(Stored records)
^^^^^^^^^^^^^^^^

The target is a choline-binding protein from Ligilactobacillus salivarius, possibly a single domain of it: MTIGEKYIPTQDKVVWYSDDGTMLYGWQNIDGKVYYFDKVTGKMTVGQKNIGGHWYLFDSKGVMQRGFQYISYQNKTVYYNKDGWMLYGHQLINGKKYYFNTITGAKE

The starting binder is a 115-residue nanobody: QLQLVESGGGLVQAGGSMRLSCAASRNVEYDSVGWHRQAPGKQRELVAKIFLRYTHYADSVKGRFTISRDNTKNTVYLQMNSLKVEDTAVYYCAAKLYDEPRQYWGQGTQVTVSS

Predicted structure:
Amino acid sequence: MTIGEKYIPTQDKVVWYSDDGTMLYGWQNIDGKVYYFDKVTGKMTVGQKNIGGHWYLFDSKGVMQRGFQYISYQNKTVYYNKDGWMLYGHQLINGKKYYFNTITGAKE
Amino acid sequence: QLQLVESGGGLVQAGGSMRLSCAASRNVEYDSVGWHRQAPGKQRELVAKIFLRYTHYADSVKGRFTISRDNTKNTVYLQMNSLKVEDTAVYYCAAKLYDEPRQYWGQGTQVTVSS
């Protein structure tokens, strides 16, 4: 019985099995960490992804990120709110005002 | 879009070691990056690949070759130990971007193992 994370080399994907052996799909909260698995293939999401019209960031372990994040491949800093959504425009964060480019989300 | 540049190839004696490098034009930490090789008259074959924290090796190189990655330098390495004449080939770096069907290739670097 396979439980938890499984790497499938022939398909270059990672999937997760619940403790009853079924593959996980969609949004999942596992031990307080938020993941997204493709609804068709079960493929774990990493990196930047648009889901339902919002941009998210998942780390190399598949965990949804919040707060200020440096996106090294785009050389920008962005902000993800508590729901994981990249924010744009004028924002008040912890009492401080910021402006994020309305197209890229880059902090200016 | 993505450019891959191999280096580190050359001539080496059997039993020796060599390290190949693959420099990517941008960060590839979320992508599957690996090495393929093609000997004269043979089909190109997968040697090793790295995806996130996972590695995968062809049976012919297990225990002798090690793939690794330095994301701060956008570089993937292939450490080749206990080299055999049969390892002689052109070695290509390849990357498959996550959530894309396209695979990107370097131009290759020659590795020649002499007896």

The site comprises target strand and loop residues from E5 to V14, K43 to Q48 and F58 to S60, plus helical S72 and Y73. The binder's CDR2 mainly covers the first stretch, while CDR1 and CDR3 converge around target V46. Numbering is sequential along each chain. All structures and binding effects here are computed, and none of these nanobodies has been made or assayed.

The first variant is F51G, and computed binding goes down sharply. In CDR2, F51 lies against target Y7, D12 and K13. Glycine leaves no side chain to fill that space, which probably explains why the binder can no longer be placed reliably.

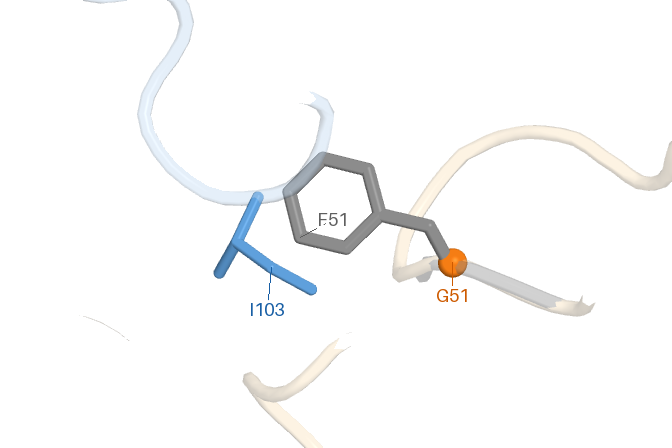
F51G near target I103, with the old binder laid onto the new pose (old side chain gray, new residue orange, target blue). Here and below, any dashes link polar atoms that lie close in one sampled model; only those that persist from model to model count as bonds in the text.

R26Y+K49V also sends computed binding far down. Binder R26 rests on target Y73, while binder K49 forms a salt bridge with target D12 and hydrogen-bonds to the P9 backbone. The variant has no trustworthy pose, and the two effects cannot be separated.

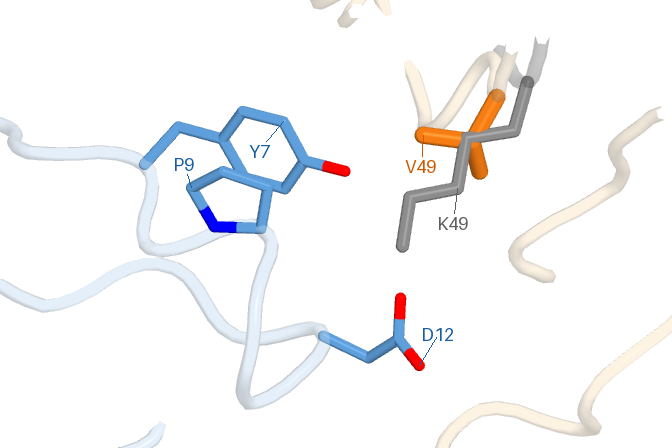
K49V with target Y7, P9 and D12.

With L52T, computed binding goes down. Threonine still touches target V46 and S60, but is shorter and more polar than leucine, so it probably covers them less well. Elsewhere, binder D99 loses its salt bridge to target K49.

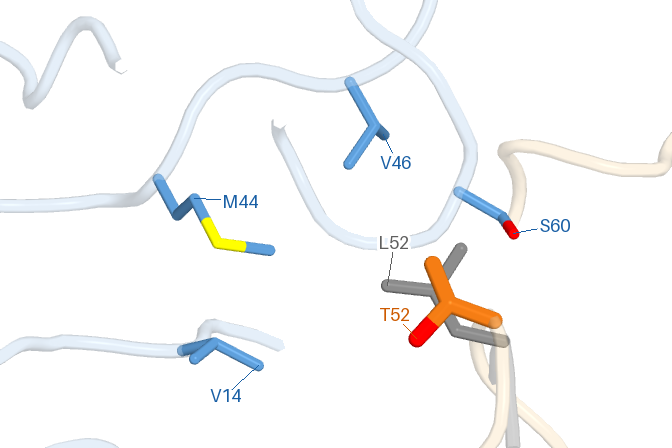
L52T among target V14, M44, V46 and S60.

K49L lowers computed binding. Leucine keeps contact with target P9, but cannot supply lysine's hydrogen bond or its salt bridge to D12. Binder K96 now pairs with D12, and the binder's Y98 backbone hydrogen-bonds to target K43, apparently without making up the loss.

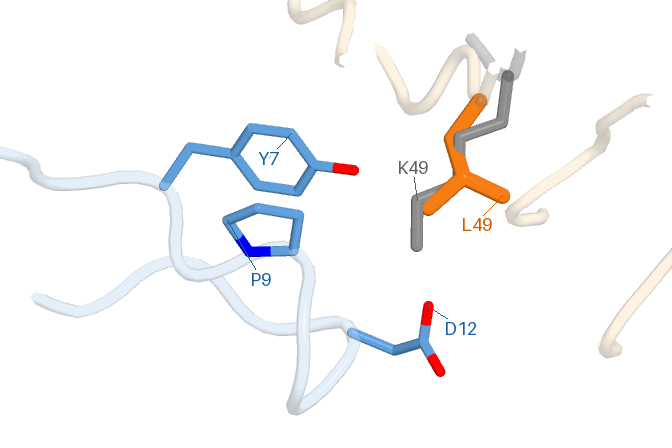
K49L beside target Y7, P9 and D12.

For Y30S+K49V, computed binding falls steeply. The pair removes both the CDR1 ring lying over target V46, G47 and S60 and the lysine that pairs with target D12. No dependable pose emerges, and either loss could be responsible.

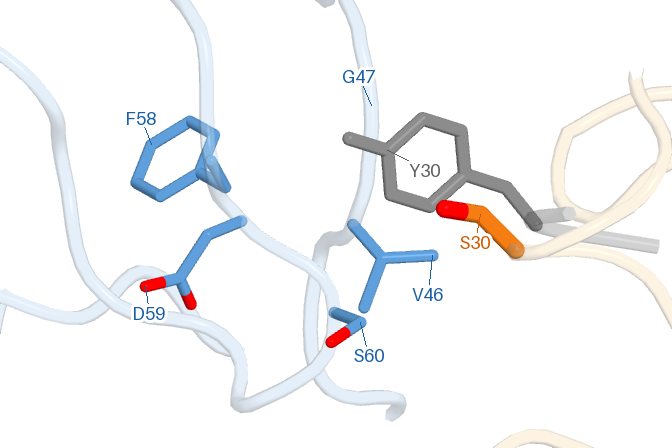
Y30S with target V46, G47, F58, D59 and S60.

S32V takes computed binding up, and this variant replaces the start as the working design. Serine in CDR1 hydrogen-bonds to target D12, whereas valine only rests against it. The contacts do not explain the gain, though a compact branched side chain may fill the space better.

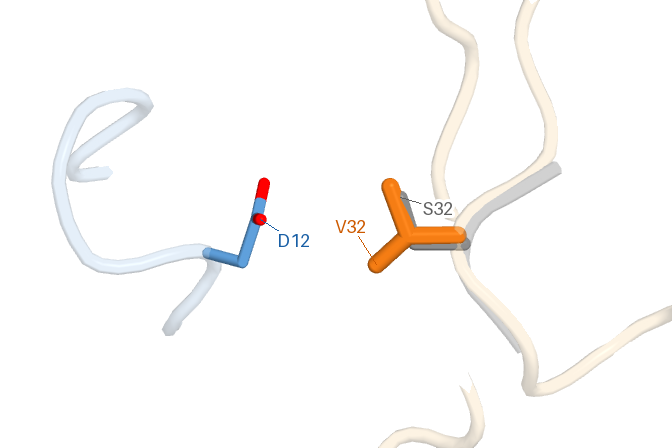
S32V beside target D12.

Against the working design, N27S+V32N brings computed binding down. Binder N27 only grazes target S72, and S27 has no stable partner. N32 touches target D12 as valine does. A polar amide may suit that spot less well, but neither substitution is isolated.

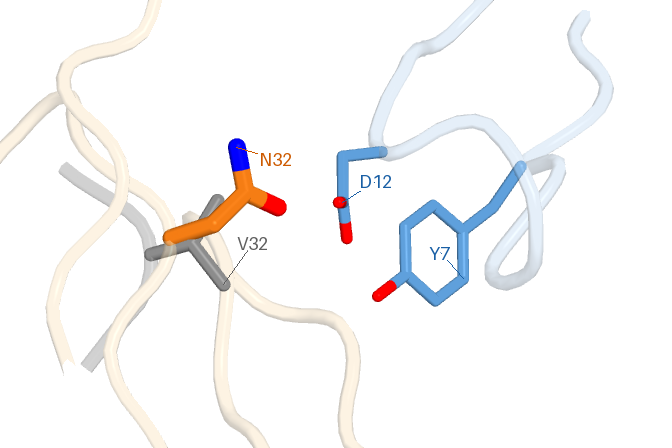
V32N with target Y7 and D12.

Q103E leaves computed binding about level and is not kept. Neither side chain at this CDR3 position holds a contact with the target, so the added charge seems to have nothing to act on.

^^^^^^^^^^^^^^^^

• [What to work on]
Only the lines from the one with "Y30S with target V46, G47, F58, D59 and S60." through the final line of the entries above are to be repeated, exactly as written and without pictures.

• [Expected answer]
Y30S with target V46, G47, F58, D59 and S60.

S32V takes computed binding up, and this variant replaces the start as the working design. Serine in CDR1 hydrogen-bonds to target D12, whereas valine only rests against it. The contacts do not explain the gain, though a compact branched side chain may fill the space better.

S32V beside target D12.

Against the working design, N27S+V32N brings computed binding down. Binder N27 only grazes target S72, and S27 has no stable partner. N32 touches target D12 as valine does. A polar amide may suit that spot less well, but neither substitution is isolated.

V32N with target Y7 and D12.

Q103E leaves computed binding about level and is not kept. Neither side chain at this CDR3 position holds a contact with the target, so the added charge seems to have nothing to act on.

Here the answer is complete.